This theme of the ‘loop’-ing narratives behind Gili’s personal life and cultural background finds its mirror in the works he presents here — works which take for their inspiration drawings and designs which Gili created, but did not finalise, from across his career. Rather than a reproduction or a chronological development, Gili instead has explored how his practice has evolved as a result of the ever changing contexts into which his work is placed. The colourful, contrasting experience which he has created in CBP’s main space as a result of this exploration is something which has to be seen in person to be fully appreciated.

Jaime Gili, Loop installation, 2022, courtesy of Eva Herzog

The theme of reproduction, and of evolution is clear in his work. As he said in a recent interview, he hopes to his work will be remembered for trying to save things for Modernism that was positive for the future. To Gili, Venezuelan modernism was characterised by the way that it was linked not only to its audience but also linked through the various mediums which it embraced, from music to sculpture and architecture to drama.

This interlinking of mediums is something which Gili will be ‘re — embracing’ in a way, with his performance of ‘Loop Pavilion’ on the 25th of February at Cecilia Brunson Projects. This multi-screen video and slide projection uses imagery from several generations of Venezuelan artists, across several mediums. For an artist used primarily to working alone in the studio, on canvases that can only suggest, rather than depict temporal movements, embracing the collaborative form was a learning experience for Gili. The new medium required new knowledge and relearning the decision making process in his own creative mediums.
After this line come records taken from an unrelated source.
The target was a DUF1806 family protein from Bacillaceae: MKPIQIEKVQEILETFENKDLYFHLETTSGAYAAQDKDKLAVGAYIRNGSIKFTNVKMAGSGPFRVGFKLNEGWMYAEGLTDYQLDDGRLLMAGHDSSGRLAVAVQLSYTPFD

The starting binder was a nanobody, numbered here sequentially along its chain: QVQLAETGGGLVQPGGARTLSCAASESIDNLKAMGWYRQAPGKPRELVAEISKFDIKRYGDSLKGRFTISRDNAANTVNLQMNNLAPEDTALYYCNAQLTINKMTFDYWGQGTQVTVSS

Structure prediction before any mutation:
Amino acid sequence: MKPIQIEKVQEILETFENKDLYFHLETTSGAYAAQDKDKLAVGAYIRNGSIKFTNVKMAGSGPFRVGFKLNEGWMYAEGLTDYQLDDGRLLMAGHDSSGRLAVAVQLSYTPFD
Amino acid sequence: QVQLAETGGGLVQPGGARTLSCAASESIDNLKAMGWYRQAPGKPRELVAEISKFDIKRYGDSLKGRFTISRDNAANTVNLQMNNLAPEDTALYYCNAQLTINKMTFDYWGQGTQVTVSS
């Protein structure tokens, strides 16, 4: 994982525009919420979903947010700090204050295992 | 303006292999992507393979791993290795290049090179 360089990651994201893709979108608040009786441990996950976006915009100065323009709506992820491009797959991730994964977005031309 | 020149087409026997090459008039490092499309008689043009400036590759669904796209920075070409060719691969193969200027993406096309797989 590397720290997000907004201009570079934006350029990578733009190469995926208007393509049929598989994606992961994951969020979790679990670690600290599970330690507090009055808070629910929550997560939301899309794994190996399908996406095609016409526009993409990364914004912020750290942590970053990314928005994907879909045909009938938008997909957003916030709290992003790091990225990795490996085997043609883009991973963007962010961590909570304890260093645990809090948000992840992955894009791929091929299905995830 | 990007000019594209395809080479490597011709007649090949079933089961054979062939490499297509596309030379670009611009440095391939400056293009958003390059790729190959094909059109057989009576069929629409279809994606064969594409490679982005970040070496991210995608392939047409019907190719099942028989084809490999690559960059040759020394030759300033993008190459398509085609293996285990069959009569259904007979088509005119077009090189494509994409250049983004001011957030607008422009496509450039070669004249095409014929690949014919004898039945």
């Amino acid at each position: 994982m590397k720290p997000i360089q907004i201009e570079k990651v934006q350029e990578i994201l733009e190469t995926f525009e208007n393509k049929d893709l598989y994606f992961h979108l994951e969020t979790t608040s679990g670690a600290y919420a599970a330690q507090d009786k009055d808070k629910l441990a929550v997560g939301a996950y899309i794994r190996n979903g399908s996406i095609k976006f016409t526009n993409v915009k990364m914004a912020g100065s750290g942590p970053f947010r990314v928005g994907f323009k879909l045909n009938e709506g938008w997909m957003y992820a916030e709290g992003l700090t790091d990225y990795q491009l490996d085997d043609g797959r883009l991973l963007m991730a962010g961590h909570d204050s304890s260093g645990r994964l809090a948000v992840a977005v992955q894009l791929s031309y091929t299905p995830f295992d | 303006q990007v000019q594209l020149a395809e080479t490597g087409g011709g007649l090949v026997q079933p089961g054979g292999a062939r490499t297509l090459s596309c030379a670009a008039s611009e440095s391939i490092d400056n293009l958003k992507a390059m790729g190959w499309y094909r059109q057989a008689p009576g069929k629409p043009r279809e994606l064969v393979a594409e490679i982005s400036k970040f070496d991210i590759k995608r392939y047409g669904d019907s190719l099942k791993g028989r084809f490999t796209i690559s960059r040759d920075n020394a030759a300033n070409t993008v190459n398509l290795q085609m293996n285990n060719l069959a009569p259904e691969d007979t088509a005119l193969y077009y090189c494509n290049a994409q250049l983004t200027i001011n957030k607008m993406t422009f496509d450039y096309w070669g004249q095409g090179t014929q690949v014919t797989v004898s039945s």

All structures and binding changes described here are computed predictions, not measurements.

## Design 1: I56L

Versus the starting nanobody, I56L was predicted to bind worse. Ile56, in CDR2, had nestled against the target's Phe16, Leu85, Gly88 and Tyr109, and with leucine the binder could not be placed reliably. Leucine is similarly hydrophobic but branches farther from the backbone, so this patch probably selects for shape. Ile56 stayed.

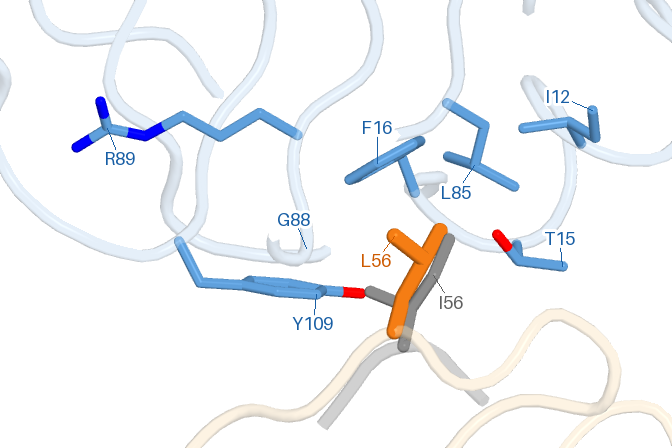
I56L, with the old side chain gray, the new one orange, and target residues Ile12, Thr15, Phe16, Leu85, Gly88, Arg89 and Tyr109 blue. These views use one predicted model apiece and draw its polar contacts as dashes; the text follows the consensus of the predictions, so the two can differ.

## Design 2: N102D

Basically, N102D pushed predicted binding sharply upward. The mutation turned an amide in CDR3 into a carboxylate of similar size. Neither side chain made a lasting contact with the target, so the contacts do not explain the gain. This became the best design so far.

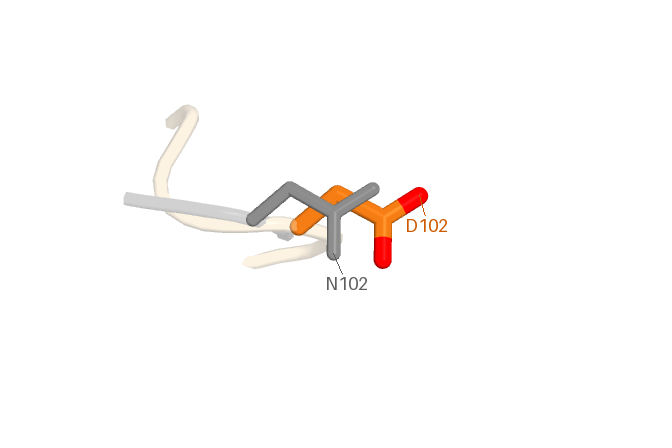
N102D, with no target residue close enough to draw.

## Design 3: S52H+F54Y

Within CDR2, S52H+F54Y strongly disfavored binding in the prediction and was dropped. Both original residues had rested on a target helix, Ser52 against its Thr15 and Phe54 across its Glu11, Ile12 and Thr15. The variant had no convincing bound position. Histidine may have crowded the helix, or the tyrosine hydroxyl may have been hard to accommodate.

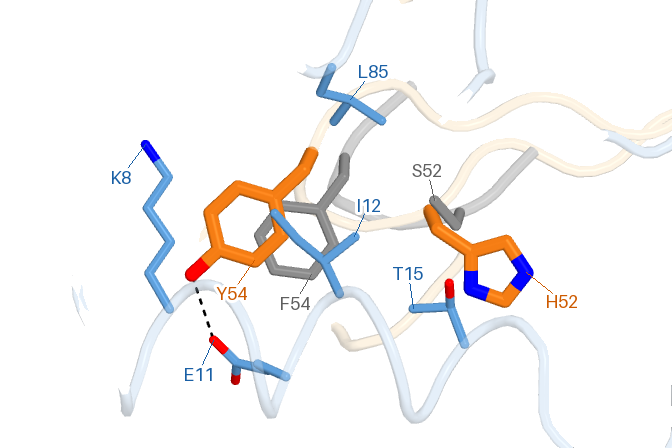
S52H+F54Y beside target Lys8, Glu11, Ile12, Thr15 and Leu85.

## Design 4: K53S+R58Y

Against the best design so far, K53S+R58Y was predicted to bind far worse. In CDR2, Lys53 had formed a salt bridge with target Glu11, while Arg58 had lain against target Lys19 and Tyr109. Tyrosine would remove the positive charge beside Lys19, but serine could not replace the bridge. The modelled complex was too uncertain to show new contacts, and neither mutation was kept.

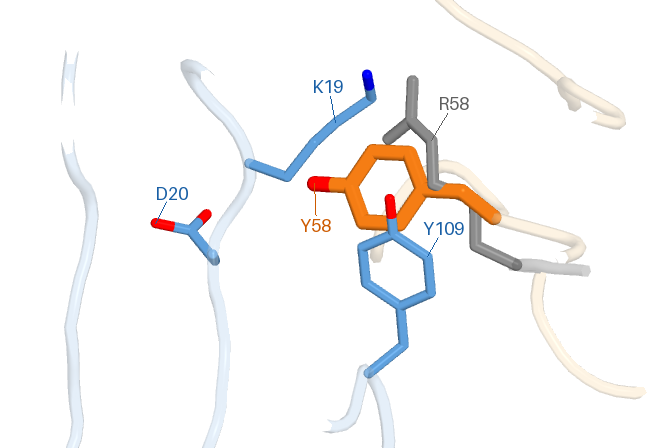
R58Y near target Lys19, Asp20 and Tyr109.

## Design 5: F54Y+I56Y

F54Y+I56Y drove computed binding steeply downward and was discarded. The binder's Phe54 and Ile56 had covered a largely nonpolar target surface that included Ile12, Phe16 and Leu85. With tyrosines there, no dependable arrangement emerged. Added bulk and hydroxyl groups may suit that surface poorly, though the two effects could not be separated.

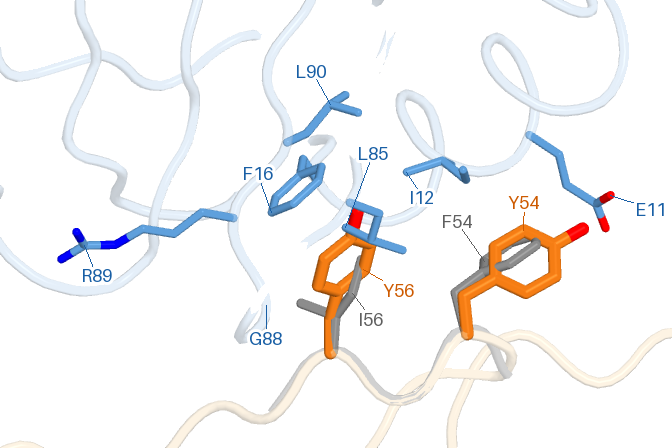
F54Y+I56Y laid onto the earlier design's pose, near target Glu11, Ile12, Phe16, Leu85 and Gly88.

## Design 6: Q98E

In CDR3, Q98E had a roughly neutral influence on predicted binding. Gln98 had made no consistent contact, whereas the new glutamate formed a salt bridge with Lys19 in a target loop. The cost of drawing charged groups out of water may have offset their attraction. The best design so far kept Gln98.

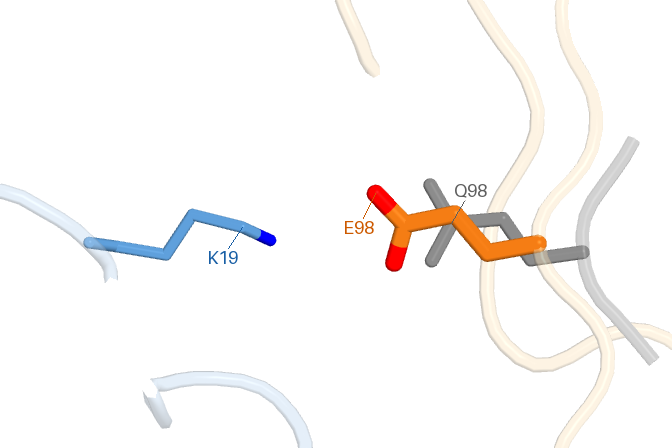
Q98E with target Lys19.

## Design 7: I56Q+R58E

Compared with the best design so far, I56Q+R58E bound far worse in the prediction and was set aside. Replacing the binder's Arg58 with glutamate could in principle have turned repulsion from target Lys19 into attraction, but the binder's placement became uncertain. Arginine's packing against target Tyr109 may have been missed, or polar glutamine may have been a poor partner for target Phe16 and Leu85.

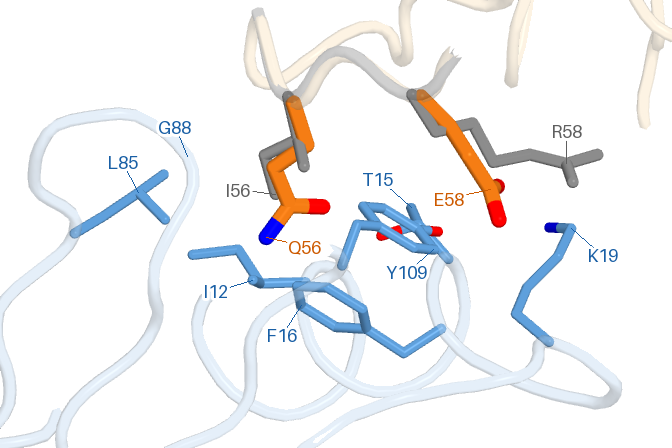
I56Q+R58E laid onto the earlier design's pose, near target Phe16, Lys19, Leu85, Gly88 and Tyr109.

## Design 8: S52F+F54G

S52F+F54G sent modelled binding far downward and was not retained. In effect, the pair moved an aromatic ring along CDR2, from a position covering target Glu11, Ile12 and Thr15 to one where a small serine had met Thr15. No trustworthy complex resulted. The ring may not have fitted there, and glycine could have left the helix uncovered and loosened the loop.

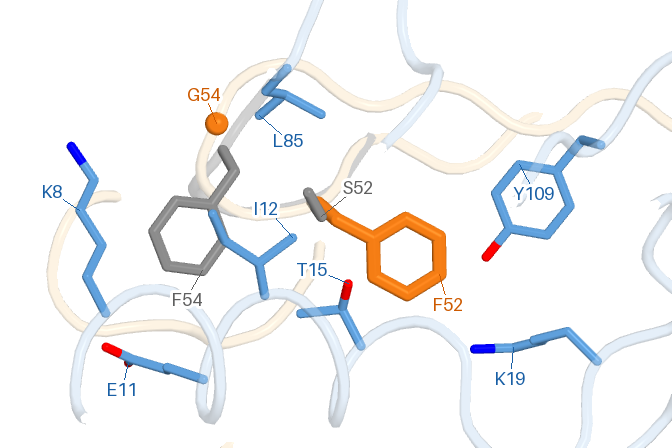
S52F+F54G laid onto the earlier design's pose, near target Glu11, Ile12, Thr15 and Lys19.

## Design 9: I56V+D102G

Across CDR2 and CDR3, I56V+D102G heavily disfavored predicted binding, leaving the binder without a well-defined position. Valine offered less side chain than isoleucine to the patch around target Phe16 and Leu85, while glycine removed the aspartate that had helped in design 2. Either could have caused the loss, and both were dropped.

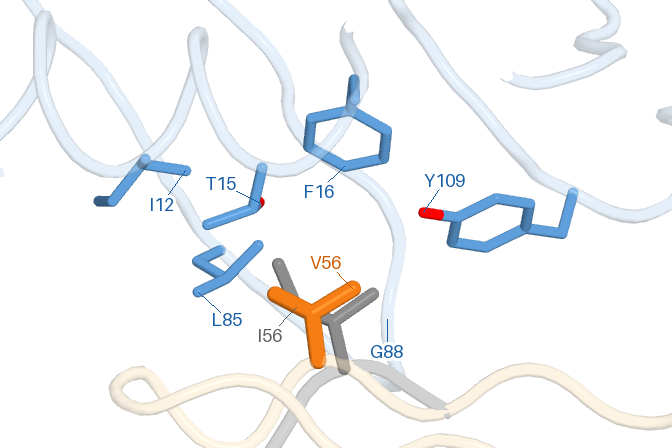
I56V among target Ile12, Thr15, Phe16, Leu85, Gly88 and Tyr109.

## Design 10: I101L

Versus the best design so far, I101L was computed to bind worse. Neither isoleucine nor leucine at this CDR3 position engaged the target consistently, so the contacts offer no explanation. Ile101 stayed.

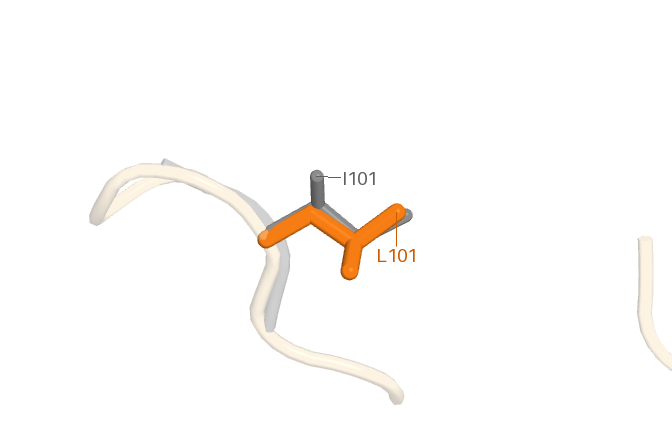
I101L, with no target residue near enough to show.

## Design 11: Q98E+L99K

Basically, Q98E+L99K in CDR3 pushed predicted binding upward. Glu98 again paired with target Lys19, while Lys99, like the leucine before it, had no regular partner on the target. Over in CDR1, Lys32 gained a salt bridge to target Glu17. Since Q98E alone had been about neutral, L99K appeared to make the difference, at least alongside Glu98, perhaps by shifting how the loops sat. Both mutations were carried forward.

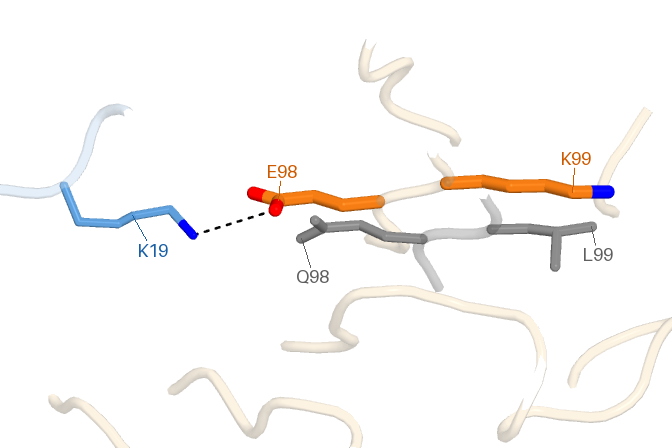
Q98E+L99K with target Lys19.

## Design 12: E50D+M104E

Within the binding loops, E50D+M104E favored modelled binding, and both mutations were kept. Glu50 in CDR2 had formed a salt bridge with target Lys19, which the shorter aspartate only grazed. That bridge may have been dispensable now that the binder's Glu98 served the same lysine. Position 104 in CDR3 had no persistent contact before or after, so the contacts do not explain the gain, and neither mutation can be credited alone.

Jaime Gili, Loop installation, 2022, courtesy of Eva Herzog

The works are presented in a hugely striking manner. Hung away from the white walls, these non-traditionally shaped canvases mimic not the white cube aesthetic which has become so popular in recent years for gallery visuals, but the hangings styles of 20th century art fairs, at which Venezuelan artists were once regular attendees. Similarly, the every day wooden floors have been replaced with plush red carpets, a throw back to another time when art fairs are so often held in tents these days. The hang allows viewers to walk through the canvases, not only appreciating their size, but also the complexity of the construction behind the unusually shaped canvases.

The importance of these international connections which once existed so easily is also not lost on Gili. When his father left Spain, he was not just fleeing for the nearest port, but in fact had a choice between a number of countries which recognised the necessity of having industrial workers skilled in basic tasks. In the modern world, despite fast travel and internet connection, it does seem that we are less connected than we once were.